Amylin peptide is increased in preterm neonates with feed intolerance
- Venkatesh Ramulu Kairamkonda (venkatesh.kairamkonda{at}uhl-tr.nhs.uk)
- University Hospitals of Leicester NHS Trust, Leicester Royal Infirmary, Leicester, LE1 5WW, UK, United Kingdom
- Department of Neonatal Intensive Care, Jessop Wing, Royal Hallamshire Hospital, Sheffield, UK, United Kingdom
- Academic Unit of Reproductive and Developmental Medicine, Jessop Wing, Royal Hallamshire Hospital, United Kingdom
- Department of Neonatal Intensive Care, Jessop Wing, Royal Hallamshire Hospital, Sheffield, UK, United Kingdom
- Academic Unit of Reproductive and Developmental Medicine, Jessop Wing, Royal Hallamshire Hospital, United Kingdom
- Department of Paediatric Intensive Care, Sheffield Children’s Hospital, Sheffield, UK, United Kingdom
- Published Online First 5 February 2008
Abstract
Introduction: Amylin, a 37 amino-acid peptide hormone, is a potent inhibitor of gastric emptying and co-secreted by the pancreatic beta cells in response to enteral nutrient intake. Feed intolerance is common in preterm neonates and often presents as increased gastric residual volumes (GRV). We hypothesize that serum amylin levels are raised in preterm neonates with poor gastric emptying which may contribute to this observed feed intolerance.
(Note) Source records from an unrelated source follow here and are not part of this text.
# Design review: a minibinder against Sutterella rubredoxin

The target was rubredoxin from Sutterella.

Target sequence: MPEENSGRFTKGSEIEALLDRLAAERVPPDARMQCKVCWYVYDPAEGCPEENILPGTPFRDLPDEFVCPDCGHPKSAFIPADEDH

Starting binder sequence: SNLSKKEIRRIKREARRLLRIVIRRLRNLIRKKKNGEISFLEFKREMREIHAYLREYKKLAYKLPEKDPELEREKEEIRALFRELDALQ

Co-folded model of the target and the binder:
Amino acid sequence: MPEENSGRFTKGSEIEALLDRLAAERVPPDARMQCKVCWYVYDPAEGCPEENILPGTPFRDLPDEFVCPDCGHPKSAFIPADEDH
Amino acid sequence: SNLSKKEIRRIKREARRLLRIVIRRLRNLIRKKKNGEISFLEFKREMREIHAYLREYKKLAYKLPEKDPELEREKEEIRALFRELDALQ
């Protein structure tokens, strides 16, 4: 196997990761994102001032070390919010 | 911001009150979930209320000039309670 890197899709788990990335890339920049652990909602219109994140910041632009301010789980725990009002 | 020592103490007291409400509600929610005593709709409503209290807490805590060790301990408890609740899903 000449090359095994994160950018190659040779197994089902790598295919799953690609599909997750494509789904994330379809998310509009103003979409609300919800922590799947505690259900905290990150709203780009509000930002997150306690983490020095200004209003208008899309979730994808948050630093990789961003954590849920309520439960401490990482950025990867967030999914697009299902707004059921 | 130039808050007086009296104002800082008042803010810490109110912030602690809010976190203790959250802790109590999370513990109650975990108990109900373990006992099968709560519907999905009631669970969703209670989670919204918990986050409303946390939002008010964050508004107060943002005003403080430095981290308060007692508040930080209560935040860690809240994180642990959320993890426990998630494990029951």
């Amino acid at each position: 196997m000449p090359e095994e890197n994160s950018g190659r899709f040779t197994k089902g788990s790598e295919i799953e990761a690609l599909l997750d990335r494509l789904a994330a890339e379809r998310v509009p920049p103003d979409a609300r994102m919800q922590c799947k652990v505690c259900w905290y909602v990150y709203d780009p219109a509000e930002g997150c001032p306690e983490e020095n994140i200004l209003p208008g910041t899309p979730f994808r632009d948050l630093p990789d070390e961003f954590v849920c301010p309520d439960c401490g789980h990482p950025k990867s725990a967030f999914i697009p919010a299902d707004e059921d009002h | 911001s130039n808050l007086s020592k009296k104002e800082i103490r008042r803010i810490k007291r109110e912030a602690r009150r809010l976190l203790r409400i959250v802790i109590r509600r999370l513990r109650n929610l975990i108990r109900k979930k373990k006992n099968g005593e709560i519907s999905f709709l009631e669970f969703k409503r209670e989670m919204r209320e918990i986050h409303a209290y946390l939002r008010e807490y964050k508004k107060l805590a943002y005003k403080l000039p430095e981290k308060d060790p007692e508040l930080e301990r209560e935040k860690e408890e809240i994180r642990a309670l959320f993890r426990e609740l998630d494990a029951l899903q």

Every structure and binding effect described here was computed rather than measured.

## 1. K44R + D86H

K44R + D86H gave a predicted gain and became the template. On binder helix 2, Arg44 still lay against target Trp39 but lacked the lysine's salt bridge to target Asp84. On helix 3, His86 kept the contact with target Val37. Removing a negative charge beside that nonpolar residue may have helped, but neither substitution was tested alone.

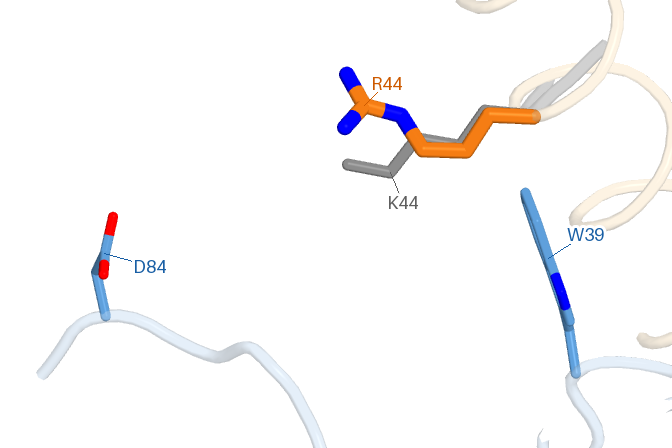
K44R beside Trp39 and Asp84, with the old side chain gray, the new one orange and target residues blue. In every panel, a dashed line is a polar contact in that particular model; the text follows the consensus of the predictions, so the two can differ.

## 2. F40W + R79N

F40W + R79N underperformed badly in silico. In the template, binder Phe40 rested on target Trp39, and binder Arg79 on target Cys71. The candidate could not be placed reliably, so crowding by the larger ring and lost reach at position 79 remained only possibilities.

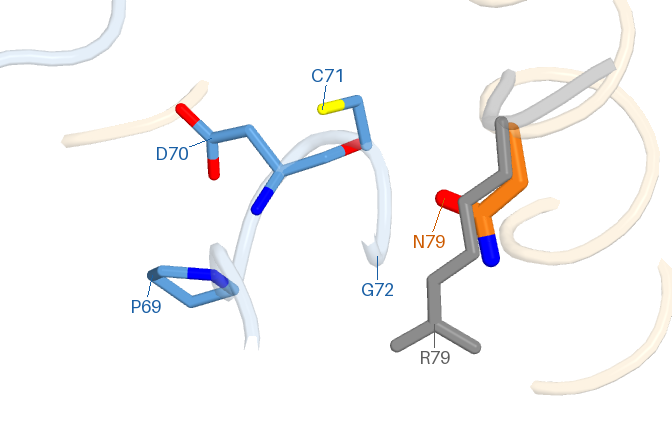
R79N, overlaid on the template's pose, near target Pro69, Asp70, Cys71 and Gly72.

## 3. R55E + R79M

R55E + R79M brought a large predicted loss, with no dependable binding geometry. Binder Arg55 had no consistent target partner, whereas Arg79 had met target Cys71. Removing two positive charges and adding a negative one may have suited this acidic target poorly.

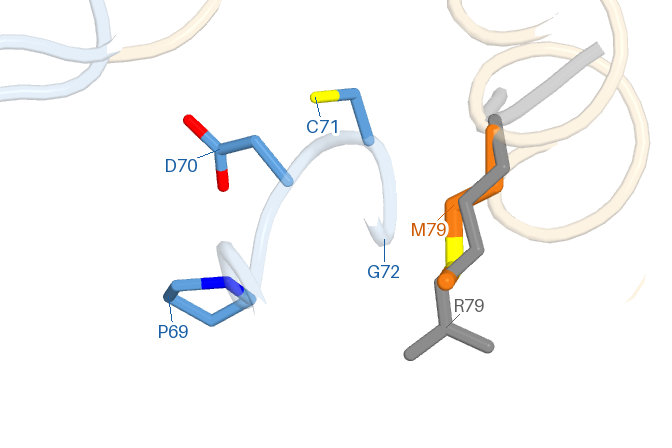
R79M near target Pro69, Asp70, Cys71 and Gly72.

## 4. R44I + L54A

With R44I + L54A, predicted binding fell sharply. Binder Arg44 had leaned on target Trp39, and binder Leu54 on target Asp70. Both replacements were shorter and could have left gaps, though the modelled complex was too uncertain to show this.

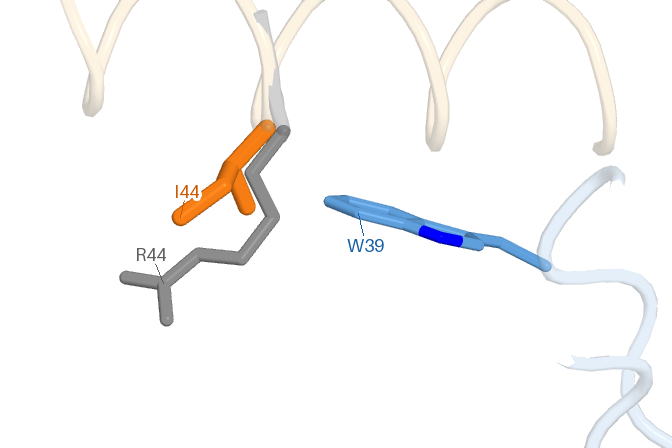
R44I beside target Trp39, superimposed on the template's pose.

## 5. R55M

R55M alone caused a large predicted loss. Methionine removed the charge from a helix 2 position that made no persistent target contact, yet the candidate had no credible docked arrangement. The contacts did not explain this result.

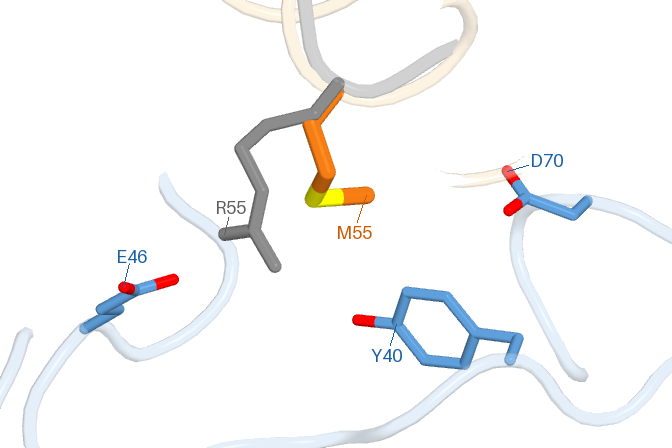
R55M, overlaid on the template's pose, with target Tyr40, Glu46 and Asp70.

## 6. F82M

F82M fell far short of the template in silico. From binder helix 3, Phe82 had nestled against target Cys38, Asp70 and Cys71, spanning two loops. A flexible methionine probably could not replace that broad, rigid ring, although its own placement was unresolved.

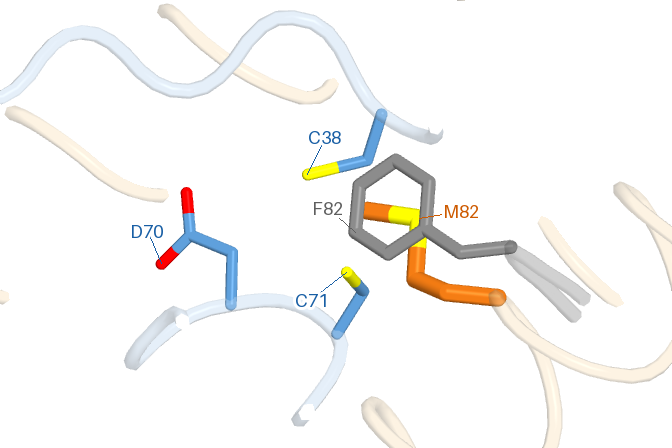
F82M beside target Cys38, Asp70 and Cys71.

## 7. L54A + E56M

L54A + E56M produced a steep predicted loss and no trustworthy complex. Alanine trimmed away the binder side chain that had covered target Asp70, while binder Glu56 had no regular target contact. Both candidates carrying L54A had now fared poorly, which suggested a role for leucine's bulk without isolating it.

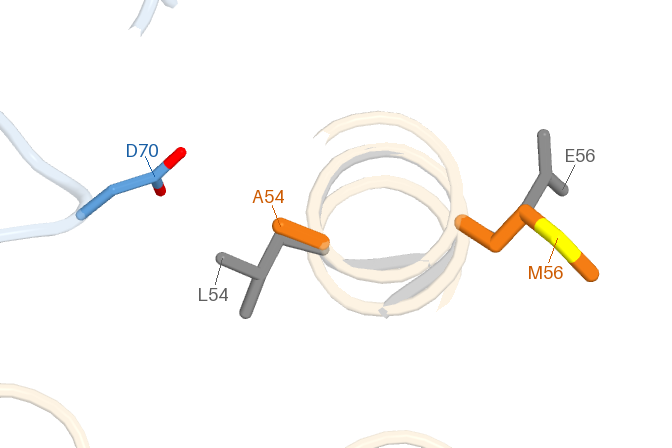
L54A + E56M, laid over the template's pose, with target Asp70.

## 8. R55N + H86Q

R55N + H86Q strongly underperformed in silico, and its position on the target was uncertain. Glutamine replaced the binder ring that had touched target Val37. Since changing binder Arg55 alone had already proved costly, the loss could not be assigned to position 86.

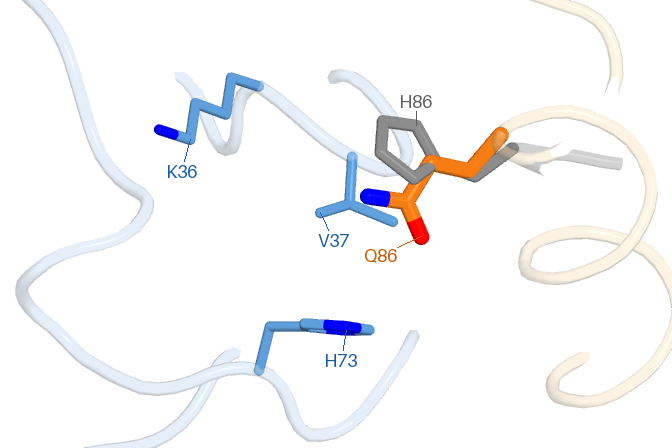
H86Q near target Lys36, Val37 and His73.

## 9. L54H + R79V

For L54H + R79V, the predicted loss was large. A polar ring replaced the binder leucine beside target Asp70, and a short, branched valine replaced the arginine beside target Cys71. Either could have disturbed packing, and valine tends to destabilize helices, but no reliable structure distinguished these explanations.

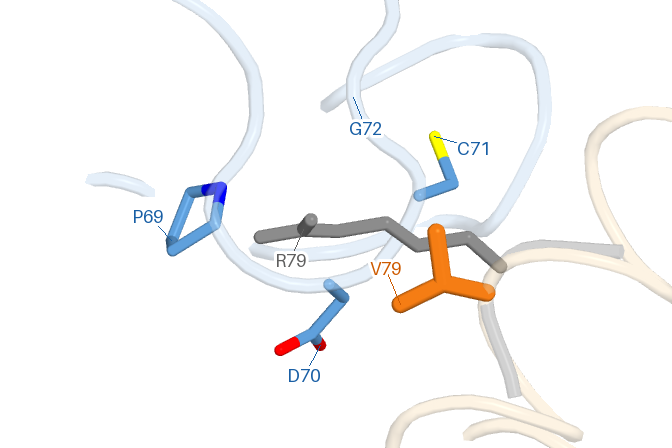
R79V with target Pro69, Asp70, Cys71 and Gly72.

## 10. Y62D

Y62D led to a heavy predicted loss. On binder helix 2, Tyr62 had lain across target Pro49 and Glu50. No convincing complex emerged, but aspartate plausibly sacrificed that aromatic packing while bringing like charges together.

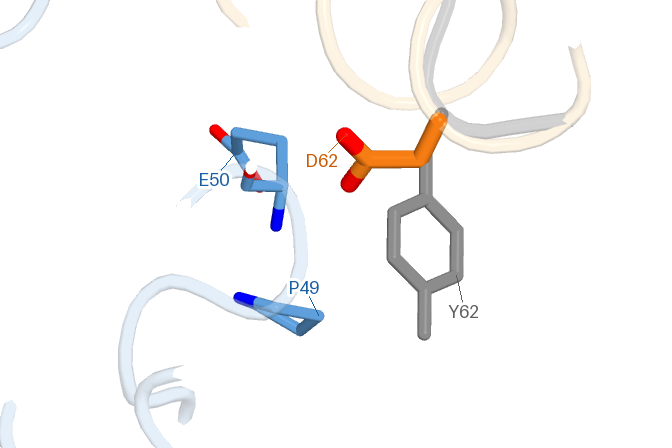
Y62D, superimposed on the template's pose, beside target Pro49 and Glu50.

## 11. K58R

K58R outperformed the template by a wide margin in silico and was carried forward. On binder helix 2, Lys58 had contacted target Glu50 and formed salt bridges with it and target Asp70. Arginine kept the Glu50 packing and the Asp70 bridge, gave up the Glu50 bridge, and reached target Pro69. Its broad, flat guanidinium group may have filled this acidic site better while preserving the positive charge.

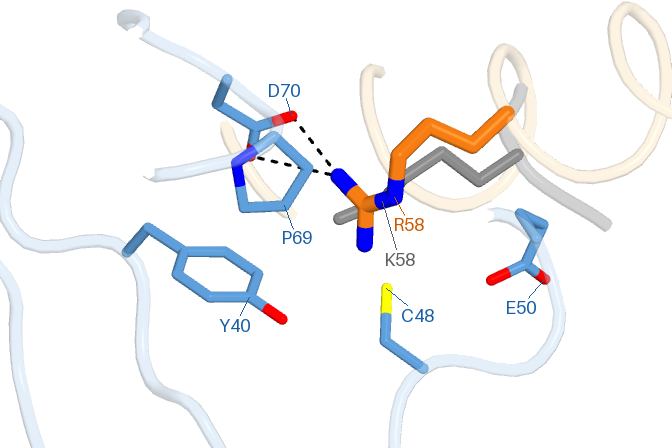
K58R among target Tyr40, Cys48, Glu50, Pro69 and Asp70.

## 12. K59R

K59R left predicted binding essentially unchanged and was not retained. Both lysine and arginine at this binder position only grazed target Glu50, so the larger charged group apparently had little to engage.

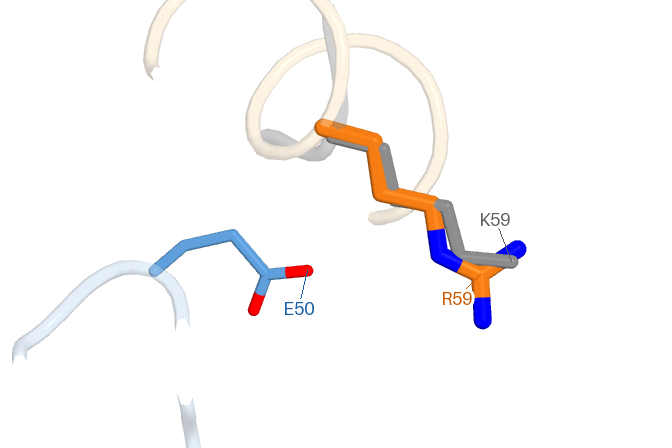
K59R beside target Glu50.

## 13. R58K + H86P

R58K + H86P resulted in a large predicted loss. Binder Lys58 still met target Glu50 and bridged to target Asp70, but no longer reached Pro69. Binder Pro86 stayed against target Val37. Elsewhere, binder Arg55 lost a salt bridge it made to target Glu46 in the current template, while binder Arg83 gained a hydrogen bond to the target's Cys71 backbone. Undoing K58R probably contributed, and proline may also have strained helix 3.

Objective: To determine serum amylin concentrations in feed-intolerant preterm neonates.
Patients and Methods: Feed-intolerant (nTOL) preterm neonates (GRV >50% of a previous 4 hour feed volume on two consecutive occasions) were matched for gestation, birth weight and postnatal age with feed-tolerant (TOL) neonates. Blood samples were analysed for amylin levels. Seventy neonates were studied with median (interquartile range) gestation of 29 weeks (28-33) and birth weight of 1.3 kg (1.0-1.8).
Results: The serum amylin concentration and (%) GRV was significantly higher in the nTOL [47.9 pmol/L (21.4-79.8), 150% (100-350)] compared to TOL [8.7 pmol/L (5.7-16), 5% (0-5), p<0.0001). In the nTOL group, a positive correlation was observed between serum amylin and GRV (r=0.78, 95% CI 0.59-0.89, p<0.0001), days to reach full enteral feeds (r=0.40, 95% CI 0.08-0.68, p=0.02) and days to discharge (r=0.43, 95% CI 0.09-0.68, p=0.01).
Conclusion: Amylin may be responsible in delaying establishment of enteral nutrition in preterm neonates by virtue of its inhibitory effect on gastric emptying. The serum amylin levels in these neonates correlate with gastric residual volumes and time to reach full enteral feeds.